Right to Education Denied: Why millions of People Can't Access Higher Education?

Imagine that you're a bright young individual who has just finished high school. You're eager to explore the next steps on your educational path. Yet, for a variety of reasons, all you see is one closed door after another in your quest for higher education. With no way to pursue your studies, you may slowly become trapped in the all-too-familiar cycle of poverty and repression.

This is a reality for millions of individuals around the world. Even though they have the motivation and qualifications to pursue higher education, they don't have the means to do so. Several factors are at fault:

• Higher education is not affordable: Higher education costs are skyrocketing and people simply cannot afford the escalating prices.

• Insufficient facilities in the local region: For a number of places in the world, a potential student is either in or out to the region's local university based on the results of a placement exam. If the student doesn't pass the placement exam, there are no other available institutions located nearby for the student.

• Inability to leave families to go to facilities located elsewhere: For some potential students living in villages or towns in remote areas, they may be accepted to a university in the city and need to relocate. However, the lost wages of the potential student, coupled with tuition fees, would place an economic hardship on the family.

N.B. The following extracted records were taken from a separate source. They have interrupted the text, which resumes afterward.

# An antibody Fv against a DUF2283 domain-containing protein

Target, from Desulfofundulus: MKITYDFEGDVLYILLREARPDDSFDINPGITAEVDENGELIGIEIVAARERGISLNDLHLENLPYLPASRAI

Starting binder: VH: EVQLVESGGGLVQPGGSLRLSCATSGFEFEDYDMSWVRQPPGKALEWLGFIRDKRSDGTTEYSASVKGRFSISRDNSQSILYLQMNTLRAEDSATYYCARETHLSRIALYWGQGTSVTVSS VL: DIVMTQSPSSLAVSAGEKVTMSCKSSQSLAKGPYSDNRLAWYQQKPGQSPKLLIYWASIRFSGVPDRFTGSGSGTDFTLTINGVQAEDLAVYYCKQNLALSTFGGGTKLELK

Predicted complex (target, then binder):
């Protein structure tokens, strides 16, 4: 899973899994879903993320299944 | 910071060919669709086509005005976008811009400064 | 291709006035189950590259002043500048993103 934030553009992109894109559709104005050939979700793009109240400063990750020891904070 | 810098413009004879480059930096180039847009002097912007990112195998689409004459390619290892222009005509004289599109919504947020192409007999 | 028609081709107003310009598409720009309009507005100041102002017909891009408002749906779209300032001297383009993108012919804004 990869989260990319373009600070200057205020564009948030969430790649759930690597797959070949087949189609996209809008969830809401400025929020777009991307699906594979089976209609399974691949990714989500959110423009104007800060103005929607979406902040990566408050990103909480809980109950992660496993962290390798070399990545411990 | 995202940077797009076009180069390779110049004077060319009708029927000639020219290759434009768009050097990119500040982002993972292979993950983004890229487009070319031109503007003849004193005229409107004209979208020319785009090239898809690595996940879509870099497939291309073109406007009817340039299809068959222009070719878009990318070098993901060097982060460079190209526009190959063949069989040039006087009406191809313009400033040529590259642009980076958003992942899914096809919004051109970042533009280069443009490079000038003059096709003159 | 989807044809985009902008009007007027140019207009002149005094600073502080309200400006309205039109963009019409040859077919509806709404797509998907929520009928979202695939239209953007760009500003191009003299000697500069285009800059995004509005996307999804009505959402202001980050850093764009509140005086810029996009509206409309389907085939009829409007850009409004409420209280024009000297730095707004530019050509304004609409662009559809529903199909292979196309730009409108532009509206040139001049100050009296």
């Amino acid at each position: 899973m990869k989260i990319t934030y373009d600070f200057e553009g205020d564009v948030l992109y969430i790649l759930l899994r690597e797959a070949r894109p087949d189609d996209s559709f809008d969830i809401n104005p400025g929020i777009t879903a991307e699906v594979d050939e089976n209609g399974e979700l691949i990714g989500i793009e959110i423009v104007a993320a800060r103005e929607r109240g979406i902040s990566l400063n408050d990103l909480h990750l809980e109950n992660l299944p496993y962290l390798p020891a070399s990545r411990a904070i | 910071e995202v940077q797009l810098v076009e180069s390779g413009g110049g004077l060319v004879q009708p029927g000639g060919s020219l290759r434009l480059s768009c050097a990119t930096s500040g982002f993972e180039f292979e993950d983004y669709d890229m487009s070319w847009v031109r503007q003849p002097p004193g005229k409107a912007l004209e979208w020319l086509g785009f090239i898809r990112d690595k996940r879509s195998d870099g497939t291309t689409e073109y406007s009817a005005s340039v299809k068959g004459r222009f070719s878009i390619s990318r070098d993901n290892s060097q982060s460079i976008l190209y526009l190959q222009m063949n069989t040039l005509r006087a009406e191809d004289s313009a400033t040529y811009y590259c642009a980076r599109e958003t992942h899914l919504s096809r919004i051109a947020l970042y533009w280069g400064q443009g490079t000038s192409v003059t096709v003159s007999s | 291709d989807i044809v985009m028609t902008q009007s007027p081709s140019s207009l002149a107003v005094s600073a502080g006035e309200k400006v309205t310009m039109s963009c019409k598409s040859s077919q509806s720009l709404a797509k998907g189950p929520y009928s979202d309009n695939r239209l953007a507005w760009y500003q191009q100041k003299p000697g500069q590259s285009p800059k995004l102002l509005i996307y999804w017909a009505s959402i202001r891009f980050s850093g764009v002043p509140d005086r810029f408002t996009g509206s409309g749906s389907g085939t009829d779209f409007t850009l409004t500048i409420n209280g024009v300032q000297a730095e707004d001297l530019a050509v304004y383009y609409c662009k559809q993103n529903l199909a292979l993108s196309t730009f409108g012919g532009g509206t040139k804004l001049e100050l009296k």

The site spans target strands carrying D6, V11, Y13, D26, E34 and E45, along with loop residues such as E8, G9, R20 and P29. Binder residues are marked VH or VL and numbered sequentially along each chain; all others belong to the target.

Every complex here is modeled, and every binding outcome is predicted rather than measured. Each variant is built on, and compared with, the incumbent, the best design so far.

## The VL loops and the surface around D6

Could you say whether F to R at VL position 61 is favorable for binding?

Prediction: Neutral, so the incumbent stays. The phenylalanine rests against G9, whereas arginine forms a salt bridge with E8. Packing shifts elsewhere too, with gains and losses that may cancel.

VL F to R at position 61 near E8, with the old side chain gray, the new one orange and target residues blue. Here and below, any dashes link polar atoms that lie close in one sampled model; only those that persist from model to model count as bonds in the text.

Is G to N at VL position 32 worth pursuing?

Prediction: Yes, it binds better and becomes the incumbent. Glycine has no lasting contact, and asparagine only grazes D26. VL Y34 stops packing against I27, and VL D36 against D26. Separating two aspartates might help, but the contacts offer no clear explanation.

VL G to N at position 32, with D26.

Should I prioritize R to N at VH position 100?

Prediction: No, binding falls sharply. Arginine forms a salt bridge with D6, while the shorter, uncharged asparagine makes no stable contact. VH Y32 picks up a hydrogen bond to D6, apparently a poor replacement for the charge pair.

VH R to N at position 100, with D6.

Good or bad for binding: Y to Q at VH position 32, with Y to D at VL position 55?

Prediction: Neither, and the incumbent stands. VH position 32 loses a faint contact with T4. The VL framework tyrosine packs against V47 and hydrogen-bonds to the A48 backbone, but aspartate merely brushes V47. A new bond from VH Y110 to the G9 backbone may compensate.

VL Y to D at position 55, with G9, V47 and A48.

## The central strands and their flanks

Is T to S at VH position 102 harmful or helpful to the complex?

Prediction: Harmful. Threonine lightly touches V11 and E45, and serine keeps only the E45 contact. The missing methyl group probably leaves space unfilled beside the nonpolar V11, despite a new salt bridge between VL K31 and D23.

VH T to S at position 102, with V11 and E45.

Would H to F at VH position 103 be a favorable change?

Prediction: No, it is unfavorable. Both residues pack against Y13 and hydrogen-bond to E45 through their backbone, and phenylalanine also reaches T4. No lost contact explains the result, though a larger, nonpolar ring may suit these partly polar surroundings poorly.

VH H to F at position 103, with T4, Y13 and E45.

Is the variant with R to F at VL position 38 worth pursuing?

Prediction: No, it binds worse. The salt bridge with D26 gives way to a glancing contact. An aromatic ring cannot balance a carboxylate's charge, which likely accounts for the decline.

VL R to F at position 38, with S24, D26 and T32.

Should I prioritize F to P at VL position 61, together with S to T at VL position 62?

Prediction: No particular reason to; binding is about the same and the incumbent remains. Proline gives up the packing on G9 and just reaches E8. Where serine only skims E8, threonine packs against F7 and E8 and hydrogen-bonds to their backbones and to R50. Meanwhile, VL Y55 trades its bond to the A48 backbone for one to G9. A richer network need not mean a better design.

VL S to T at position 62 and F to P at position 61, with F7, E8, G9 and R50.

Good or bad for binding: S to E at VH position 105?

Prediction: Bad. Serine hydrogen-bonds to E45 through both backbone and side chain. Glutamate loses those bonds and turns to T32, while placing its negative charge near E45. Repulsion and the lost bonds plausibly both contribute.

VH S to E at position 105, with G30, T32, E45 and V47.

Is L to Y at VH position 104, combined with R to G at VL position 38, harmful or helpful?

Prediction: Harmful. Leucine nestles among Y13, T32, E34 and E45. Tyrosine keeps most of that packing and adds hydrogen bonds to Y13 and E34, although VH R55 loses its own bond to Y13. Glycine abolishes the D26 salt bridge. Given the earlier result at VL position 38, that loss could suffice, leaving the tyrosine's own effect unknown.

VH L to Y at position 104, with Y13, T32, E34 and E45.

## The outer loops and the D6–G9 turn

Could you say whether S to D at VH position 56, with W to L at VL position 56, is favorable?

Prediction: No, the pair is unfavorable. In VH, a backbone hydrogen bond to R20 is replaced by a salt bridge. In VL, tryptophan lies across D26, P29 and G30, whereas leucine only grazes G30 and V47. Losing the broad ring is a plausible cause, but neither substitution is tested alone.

• Part of a cultural or political regime that restricts movements and opportunities of populations: In many parts of the world, certain social castes, ethnic groups, religious affiliations or genders are not allowed to access higher education. Women, in particular, tend to not have the ability to study at universities in many regions.

The Internet is the great equalizer that allows us to bypass these roadblocks and offer accessible education to people all over the world.

University of the People is not "reinventing the wheel" by offering education via the Internet. However, it's using the wheel efficiently to organize free and open educational resources into structured programs that, when combined with social networks and volunteer professors, can offer sustainable and affordable higher education. It has opened a door to higher education for millions, who otherwise don't have the opportunity.

How Open Educational Resources are changing the face of Higher Education

With all the talk about the cost of higher education, there is an underlying current bringing about a radical change in education. This quiet, yet revolutionary force, is both directly and indirectly changing the bottom line in the price of attaining education. Behind the curtains in higher education are Open Educational Resources.

"Open Educational Resources are teaching, learning, and research resources that reside in the public domain or have been released under an intellectual property license that permits their free use or re-purposing by others."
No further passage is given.